> **Work item**
Only the text of the records below belongs in the answer, copied exactly, with pictures omitted.

=== Section Start ===

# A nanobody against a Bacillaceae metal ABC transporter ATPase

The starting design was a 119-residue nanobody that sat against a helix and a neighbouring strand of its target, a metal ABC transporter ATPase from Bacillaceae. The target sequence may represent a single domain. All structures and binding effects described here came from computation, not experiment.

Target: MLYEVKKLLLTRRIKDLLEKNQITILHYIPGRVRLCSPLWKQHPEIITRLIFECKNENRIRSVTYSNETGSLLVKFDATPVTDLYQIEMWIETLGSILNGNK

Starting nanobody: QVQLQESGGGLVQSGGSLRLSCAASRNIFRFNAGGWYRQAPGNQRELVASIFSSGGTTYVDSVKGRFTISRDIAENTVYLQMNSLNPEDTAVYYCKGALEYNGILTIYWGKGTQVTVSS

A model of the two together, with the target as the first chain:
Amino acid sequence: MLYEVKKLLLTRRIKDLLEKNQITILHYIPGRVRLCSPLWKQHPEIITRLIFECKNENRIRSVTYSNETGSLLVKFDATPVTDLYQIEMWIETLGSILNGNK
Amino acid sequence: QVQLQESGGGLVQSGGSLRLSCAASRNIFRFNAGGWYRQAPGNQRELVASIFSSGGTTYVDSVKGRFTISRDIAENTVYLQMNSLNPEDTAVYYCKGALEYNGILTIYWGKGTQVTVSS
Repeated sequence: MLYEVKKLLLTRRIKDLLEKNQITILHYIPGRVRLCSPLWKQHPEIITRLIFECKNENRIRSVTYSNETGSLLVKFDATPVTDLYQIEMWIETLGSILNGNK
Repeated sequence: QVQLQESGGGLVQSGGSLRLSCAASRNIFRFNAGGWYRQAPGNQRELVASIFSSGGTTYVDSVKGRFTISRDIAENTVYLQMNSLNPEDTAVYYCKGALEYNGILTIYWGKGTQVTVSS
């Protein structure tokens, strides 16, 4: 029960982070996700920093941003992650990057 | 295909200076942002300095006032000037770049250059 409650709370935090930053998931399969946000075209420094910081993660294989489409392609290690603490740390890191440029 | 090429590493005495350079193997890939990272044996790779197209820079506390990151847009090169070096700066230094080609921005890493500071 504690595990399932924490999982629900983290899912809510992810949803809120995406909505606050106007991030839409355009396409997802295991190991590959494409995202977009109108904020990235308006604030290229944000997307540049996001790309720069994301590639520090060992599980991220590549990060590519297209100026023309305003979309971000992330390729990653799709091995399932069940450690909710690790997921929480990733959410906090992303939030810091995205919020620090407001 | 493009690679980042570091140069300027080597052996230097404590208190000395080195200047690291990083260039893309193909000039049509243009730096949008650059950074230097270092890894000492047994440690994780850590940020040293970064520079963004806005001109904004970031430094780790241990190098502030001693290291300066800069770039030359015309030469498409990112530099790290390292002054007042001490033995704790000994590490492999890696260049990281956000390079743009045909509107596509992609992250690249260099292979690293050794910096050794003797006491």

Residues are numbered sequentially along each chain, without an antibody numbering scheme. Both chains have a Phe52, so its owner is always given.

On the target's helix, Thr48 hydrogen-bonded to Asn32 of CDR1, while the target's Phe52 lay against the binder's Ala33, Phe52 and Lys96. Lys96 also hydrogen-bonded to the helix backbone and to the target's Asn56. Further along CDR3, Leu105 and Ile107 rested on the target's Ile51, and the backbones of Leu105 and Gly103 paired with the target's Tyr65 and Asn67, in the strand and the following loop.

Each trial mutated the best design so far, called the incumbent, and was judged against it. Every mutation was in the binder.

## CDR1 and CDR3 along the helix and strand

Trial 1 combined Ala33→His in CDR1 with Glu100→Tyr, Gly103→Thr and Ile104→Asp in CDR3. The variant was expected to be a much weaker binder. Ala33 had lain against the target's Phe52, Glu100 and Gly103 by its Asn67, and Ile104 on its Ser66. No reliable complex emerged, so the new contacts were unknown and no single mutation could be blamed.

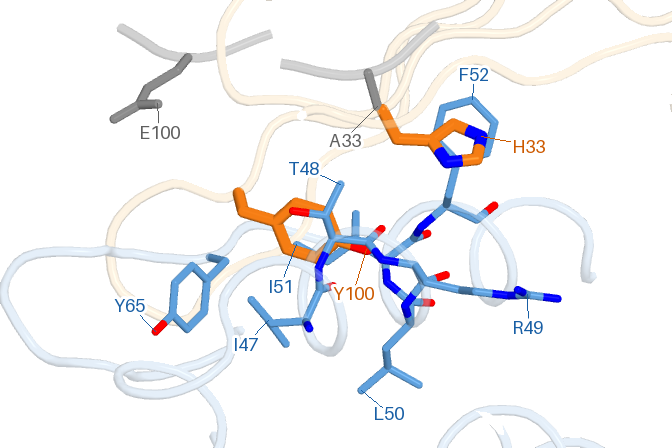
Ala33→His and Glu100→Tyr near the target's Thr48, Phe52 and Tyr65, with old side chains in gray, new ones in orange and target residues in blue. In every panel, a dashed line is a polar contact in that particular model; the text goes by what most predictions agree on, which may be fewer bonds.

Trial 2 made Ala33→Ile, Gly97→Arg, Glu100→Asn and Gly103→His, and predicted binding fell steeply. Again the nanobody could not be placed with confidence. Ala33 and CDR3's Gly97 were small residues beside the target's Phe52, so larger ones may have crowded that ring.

=== Section End ===

> **Expected output**
# A nanobody against a Bacillaceae metal ABC transporter ATPase

The starting design was a 119-residue nanobody that sat against a helix and a neighbouring strand of its target, a metal ABC transporter ATPase from Bacillaceae. The target sequence may represent a single domain. All structures and binding effects described here came from computation, not experiment.

Target: MLYEVKKLLLTRRIKDLLEKNQITILHYIPGRVRLCSPLWKQHPEIITRLIFECKNENRIRSVTYSNETGSLLVKFDATPVTDLYQIEMWIETLGSILNGNK

Starting nanobody: QVQLQESGGGLVQSGGSLRLSCAASRNIFRFNAGGWYRQAPGNQRELVASIFSSGGTTYVDSVKGRFTISRDIAENTVYLQMNSLNPEDTAVYYCKGALEYNGILTIYWGKGTQVTVSS

A model of the two together, with the target as the first chain:
Amino acid sequence: MLYEVKKLLLTRRIKDLLEKNQITILHYIPGRVRLCSPLWKQHPEIITRLIFECKNENRIRSVTYSNETGSLLVKFDATPVTDLYQIEMWIETLGSILNGNK
Amino acid sequence: QVQLQESGGGLVQSGGSLRLSCAASRNIFRFNAGGWYRQAPGNQRELVASIFSSGGTTYVDSVKGRFTISRDIAENTVYLQMNSLNPEDTAVYYCKGALEYNGILTIYWGKGTQVTVSS
Repeated sequence: MLYEVKKLLLTRRIKDLLEKNQITILHYIPGRVRLCSPLWKQHPEIITRLIFECKNENRIRSVTYSNETGSLLVKFDATPVTDLYQIEMWIETLGSILNGNK
Repeated sequence: QVQLQESGGGLVQSGGSLRLSCAASRNIFRFNAGGWYRQAPGNQRELVASIFSSGGTTYVDSVKGRFTISRDIAENTVYLQMNSLNPEDTAVYYCKGALEYNGILTIYWGKGTQVTVSS
């Protein structure tokens, strides 16, 4: 029960982070996700920093941003992650990057 | 295909200076942002300095006032000037770049250059 409650709370935090930053998931399969946000075209420094910081993660294989489409392609290690603490740390890191440029 | 090429590493005495350079193997890939990272044996790779197209820079506390990151847009090169070096700066230094080609921005890493500071 504690595990399932924490999982629900983290899912809510992810949803809120995406909505606050106007991030839409355009396409997802295991190991590959494409995202977009109108904020990235308006604030290229944000997307540049996001790309720069994301590639520090060992599980991220590549990060590519297209100026023309305003979309971000992330390729990653799709091995399932069940450690909710690790997921929480990733959410906090992303939030810091995205919020620090407001 | 493009690679980042570091140069300027080597052996230097404590208190000395080195200047690291990083260039893309193909000039049509243009730096949008650059950074230097270092890894000492047994440690994780850590940020040293970064520079963004806005001109904004970031430094780790241990190098502030001693290291300066800069770039030359015309030469498409990112530099790290390292002054007042001490033995704790000994590490492999890696260049990281956000390079743009045909509107596509992609992250690249260099292979690293050794910096050794003797006491």

Residues are numbered sequentially along each chain, without an antibody numbering scheme. Both chains have a Phe52, so its owner is always given.

On the target's helix, Thr48 hydrogen-bonded to Asn32 of CDR1, while the target's Phe52 lay against the binder's Ala33, Phe52 and Lys96. Lys96 also hydrogen-bonded to the helix backbone and to the target's Asn56. Further along CDR3, Leu105 and Ile107 rested on the target's Ile51, and the backbones of Leu105 and Gly103 paired with the target's Tyr65 and Asn67, in the strand and the following loop.

Each trial mutated the best design so far, called the incumbent, and was judged against it. Every mutation was in the binder.

## CDR1 and CDR3 along the helix and strand

Trial 1 combined Ala33→His in CDR1 with Glu100→Tyr, Gly103→Thr and Ile104→Asp in CDR3. The variant was expected to be a much weaker binder. Ala33 had lain against the target's Phe52, Glu100 and Gly103 by its Asn67, and Ile104 on its Ser66. No reliable complex emerged, so the new contacts were unknown and no single mutation could be blamed.

Ala33→His and Glu100→Tyr near the target's Thr48, Phe52 and Tyr65, with old side chains in gray, new ones in orange and target residues in blue. In every panel, a dashed line is a polar contact in that particular model; the text goes by what most predictions agree on, which may be fewer bonds.

Trial 2 made Ala33→Ile, Gly97→Arg, Glu100→Asn and Gly103→His, and predicted binding fell steeply. Again the nanobody could not be placed with confidence. Ala33 and CDR3's Gly97 were small residues beside the target's Phe52, so larger ones may have crowded that ring.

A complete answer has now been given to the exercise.